(Data for the task begins)
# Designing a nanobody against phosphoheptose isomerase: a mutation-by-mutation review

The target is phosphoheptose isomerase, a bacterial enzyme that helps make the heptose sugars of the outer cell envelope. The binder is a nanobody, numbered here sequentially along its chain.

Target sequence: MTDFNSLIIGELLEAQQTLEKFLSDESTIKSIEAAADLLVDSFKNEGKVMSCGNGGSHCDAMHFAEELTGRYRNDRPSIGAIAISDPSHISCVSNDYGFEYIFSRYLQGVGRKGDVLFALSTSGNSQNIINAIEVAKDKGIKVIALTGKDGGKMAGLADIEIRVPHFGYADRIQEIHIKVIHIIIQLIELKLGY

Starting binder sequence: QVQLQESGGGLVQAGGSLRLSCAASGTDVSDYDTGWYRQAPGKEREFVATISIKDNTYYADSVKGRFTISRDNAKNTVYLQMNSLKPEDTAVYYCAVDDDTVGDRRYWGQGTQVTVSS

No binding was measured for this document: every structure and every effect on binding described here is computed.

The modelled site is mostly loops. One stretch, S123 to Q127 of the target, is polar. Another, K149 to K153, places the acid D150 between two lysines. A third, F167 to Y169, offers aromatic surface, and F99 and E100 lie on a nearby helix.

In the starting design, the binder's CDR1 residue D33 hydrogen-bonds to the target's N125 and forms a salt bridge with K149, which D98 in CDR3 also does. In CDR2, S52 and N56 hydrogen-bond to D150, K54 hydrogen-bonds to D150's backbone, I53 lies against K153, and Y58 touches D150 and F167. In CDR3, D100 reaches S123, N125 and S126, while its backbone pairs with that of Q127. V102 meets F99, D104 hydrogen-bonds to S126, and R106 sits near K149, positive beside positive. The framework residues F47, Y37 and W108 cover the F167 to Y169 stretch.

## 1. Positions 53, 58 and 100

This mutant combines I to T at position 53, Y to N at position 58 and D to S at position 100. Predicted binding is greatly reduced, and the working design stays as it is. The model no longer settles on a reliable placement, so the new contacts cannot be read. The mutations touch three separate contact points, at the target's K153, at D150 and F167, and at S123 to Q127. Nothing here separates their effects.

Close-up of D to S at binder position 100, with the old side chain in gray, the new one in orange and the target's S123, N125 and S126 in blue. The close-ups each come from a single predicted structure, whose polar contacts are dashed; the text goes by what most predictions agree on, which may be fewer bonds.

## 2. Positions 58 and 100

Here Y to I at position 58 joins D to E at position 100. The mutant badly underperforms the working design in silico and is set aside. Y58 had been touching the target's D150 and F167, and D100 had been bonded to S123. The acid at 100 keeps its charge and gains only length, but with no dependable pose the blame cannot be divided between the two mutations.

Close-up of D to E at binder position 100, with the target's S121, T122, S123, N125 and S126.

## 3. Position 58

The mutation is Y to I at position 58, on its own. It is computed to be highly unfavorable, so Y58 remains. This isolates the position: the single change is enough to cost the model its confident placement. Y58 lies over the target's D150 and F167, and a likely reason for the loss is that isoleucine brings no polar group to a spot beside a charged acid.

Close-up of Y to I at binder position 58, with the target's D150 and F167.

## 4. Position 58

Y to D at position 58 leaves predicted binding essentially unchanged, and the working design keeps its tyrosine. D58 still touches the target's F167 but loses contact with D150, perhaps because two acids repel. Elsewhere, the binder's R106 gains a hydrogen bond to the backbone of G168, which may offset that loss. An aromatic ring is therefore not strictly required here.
(Data for the task ends)
(Data for the task begins)
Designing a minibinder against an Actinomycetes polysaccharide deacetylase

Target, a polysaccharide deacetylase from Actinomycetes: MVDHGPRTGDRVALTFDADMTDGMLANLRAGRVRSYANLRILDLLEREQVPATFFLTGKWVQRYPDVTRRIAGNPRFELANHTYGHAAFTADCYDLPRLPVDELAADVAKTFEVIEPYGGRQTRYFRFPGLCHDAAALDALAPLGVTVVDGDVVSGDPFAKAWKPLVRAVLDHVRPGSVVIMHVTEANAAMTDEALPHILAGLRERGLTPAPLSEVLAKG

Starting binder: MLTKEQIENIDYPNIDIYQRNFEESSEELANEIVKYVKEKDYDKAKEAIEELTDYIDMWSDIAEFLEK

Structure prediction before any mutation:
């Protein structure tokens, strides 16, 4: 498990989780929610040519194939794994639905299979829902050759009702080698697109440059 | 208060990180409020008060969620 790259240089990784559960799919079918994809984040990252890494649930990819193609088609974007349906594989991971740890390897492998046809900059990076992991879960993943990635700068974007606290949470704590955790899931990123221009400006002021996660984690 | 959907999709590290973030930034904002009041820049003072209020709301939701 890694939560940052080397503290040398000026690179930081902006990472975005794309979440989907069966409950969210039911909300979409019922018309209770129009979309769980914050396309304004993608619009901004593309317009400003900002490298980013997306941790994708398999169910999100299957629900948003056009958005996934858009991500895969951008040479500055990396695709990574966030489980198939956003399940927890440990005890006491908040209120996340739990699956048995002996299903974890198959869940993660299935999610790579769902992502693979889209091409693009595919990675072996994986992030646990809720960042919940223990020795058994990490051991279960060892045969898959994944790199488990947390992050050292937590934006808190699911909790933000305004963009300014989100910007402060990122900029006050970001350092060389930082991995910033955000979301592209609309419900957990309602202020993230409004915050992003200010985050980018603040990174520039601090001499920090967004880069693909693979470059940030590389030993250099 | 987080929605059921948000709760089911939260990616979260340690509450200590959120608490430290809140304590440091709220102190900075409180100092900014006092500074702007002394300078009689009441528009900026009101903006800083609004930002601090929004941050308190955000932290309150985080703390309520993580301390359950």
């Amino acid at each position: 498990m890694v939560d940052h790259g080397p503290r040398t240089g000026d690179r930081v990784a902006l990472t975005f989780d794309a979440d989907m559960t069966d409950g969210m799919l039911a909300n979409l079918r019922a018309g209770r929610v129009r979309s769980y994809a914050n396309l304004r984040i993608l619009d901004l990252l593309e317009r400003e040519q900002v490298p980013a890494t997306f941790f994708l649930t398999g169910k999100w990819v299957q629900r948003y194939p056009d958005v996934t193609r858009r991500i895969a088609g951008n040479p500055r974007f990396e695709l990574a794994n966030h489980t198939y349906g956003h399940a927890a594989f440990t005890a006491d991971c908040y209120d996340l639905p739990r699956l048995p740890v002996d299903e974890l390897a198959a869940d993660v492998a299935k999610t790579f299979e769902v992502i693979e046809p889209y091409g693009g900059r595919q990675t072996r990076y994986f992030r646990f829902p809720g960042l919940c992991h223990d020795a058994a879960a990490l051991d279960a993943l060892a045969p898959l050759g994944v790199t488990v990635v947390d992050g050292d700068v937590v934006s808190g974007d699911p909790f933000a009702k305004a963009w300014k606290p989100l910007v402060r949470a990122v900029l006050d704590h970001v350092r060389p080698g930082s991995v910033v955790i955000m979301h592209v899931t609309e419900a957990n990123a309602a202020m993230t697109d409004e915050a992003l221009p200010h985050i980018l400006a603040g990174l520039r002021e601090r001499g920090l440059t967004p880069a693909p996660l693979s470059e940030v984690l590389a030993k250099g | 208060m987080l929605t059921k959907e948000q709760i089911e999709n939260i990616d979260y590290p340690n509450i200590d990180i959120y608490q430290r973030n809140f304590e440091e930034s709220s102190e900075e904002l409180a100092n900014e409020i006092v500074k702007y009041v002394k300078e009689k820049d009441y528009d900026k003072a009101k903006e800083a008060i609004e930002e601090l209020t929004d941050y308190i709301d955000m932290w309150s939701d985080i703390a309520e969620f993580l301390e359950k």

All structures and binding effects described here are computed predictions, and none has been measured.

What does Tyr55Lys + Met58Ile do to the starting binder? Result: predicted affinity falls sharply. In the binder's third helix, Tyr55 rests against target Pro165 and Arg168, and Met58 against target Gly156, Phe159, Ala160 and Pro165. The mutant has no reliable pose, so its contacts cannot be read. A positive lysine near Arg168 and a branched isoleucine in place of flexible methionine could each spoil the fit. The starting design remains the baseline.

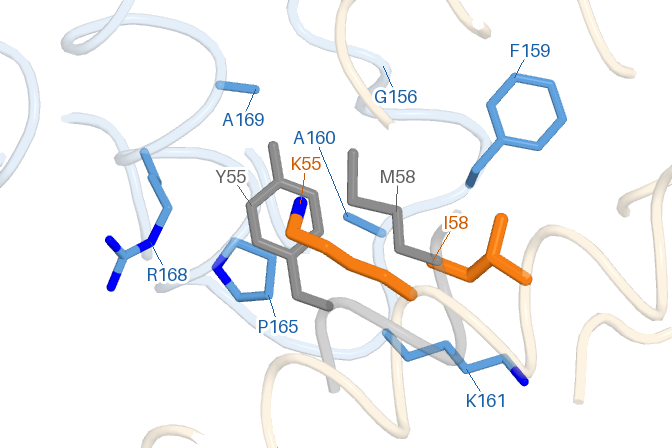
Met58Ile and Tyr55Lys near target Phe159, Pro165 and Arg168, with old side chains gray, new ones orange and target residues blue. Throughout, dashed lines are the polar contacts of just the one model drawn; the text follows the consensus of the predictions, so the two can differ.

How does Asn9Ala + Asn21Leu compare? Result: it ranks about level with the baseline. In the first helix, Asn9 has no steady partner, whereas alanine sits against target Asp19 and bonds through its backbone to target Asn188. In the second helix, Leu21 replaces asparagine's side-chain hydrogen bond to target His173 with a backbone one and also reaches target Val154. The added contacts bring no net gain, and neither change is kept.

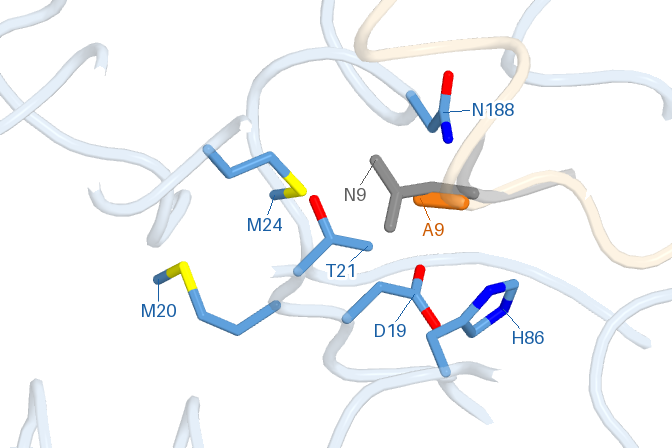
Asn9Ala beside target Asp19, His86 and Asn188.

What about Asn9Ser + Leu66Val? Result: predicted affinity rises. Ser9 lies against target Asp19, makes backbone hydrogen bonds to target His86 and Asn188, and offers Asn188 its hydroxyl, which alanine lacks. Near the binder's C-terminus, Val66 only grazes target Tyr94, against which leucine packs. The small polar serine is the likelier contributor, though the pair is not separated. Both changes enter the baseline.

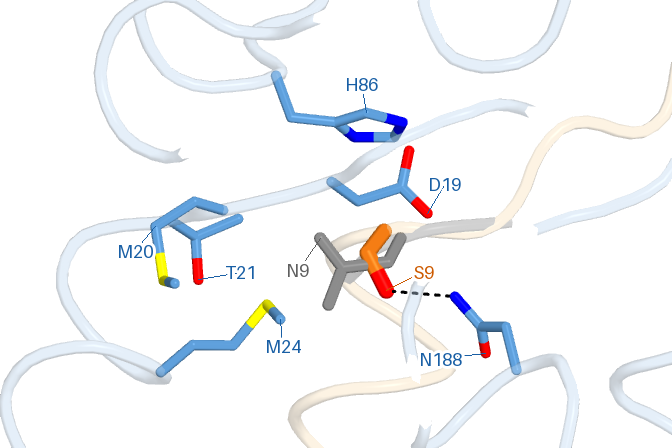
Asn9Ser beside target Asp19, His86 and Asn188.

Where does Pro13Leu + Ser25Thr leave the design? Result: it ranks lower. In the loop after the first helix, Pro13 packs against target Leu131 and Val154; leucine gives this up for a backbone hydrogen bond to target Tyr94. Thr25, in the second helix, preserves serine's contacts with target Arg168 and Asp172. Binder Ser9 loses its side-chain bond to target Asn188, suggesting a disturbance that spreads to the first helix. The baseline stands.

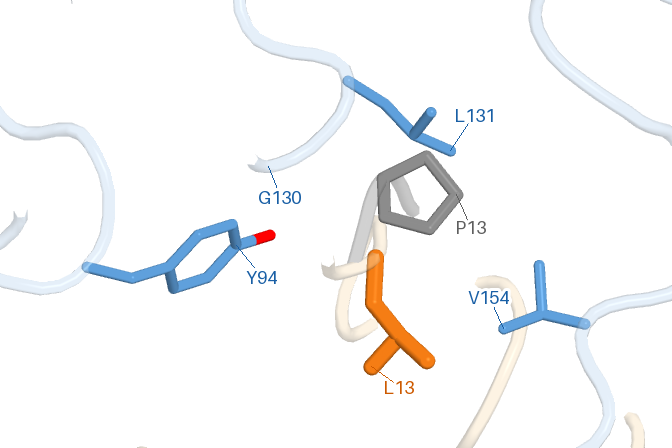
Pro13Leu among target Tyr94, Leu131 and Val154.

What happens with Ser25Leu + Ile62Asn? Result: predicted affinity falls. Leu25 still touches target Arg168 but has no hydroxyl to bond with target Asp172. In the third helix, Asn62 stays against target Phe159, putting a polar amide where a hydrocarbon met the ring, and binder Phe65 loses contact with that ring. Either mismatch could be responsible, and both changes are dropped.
(Data for the task ends)
(Data for the task begins)
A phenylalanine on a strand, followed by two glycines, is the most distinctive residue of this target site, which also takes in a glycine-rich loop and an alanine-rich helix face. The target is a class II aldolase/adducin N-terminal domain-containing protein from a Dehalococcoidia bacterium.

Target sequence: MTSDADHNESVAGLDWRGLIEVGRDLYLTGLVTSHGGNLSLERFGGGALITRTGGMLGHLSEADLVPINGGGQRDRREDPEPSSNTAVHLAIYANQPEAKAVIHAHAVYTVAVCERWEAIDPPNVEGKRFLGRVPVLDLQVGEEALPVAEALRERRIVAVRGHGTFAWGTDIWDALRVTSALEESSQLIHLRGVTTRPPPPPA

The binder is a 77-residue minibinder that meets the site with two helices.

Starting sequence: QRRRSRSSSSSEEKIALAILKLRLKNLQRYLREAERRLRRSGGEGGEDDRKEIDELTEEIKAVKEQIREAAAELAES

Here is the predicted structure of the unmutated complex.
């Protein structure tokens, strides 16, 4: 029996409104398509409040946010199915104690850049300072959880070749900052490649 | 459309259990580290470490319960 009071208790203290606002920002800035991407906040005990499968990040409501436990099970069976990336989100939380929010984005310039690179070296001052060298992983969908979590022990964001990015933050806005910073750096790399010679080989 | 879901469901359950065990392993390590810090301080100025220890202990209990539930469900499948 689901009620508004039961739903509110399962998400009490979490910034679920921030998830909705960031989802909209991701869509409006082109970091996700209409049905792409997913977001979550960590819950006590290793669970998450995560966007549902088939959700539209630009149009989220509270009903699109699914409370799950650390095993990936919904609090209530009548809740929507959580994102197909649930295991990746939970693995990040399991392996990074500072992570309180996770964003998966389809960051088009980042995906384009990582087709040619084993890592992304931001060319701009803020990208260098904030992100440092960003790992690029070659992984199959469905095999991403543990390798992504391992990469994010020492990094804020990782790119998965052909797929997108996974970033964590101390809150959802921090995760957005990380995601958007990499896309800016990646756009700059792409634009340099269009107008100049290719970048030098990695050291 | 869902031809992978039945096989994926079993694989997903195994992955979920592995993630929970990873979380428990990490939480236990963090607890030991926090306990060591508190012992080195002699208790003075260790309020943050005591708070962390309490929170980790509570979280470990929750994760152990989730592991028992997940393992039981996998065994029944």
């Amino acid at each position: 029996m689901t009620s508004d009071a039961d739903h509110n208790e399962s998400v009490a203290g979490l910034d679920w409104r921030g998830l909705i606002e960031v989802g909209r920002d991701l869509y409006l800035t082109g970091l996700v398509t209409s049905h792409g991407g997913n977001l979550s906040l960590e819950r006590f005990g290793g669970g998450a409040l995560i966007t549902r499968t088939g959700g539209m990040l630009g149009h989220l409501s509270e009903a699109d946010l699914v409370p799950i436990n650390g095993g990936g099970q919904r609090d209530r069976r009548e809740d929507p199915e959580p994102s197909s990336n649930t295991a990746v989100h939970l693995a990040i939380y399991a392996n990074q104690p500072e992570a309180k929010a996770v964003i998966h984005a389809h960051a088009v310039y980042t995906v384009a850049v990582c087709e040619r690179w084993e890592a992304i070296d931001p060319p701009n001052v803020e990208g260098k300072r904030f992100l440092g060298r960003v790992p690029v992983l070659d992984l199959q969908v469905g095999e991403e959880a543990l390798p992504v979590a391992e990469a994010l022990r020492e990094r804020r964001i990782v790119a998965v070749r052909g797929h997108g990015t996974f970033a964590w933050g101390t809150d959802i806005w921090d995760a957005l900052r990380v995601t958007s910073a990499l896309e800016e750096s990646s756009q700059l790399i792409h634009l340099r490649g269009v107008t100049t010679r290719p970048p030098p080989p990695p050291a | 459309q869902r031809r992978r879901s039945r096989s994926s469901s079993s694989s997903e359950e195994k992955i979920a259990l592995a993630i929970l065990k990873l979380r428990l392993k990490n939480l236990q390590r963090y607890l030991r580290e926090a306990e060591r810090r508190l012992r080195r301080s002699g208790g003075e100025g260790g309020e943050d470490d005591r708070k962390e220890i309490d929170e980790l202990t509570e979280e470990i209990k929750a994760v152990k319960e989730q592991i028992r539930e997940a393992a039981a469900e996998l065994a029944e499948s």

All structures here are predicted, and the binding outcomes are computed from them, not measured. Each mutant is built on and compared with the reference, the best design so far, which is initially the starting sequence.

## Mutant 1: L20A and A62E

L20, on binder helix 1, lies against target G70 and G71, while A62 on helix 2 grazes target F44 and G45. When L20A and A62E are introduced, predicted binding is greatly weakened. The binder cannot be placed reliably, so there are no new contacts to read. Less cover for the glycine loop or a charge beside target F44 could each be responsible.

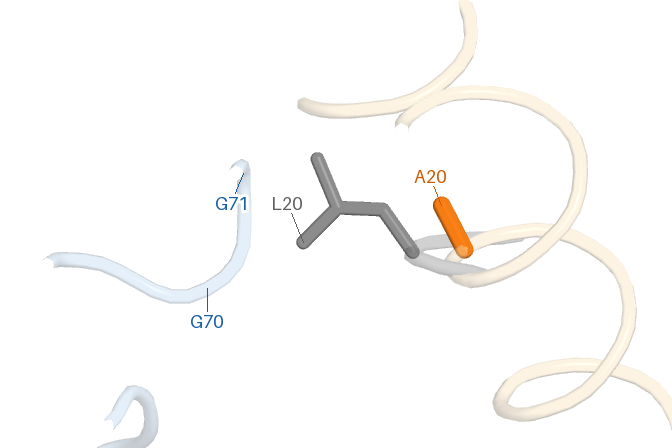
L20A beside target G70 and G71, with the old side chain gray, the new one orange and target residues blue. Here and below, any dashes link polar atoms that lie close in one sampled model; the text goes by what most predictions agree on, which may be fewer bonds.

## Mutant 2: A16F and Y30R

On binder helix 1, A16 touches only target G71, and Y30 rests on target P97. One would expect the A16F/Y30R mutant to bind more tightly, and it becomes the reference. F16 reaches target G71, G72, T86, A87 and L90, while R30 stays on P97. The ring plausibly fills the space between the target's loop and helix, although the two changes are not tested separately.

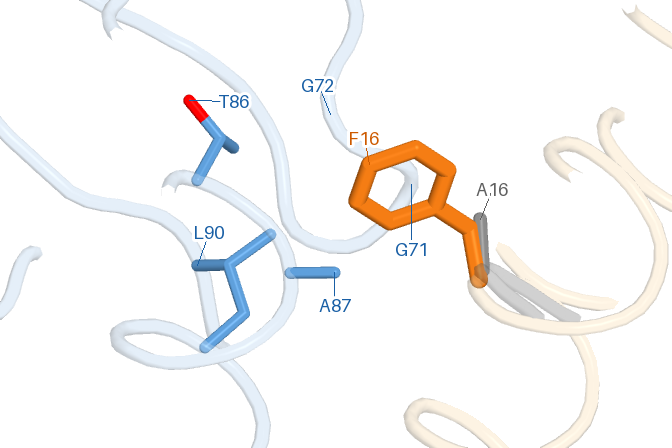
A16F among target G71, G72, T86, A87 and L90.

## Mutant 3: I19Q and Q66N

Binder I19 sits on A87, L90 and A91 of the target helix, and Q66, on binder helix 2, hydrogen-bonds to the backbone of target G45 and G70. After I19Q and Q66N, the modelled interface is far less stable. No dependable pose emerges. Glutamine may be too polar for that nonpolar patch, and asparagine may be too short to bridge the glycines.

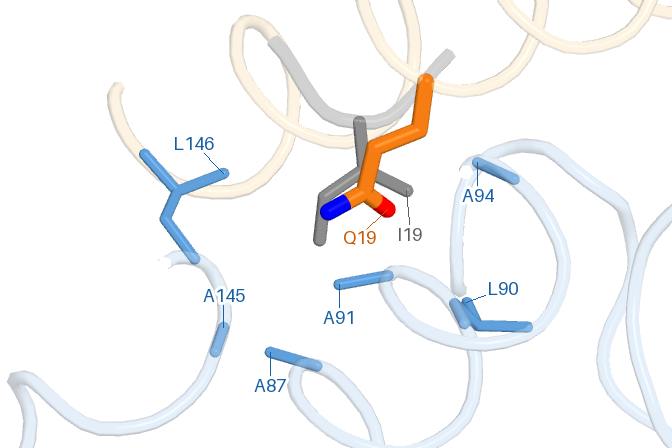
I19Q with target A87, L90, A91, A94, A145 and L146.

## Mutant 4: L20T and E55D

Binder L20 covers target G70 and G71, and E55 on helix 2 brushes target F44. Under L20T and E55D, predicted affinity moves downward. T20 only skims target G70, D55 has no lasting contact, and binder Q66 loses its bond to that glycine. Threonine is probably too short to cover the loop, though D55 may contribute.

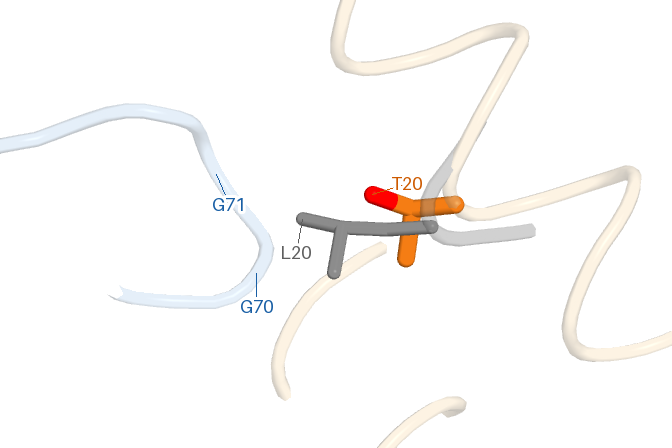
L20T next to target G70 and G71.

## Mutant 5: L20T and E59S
(Data for the task ends)
#### Aim of the task
State the number of lines in the data that carry "among", and add nothing to it.

#### Output for this exercise
2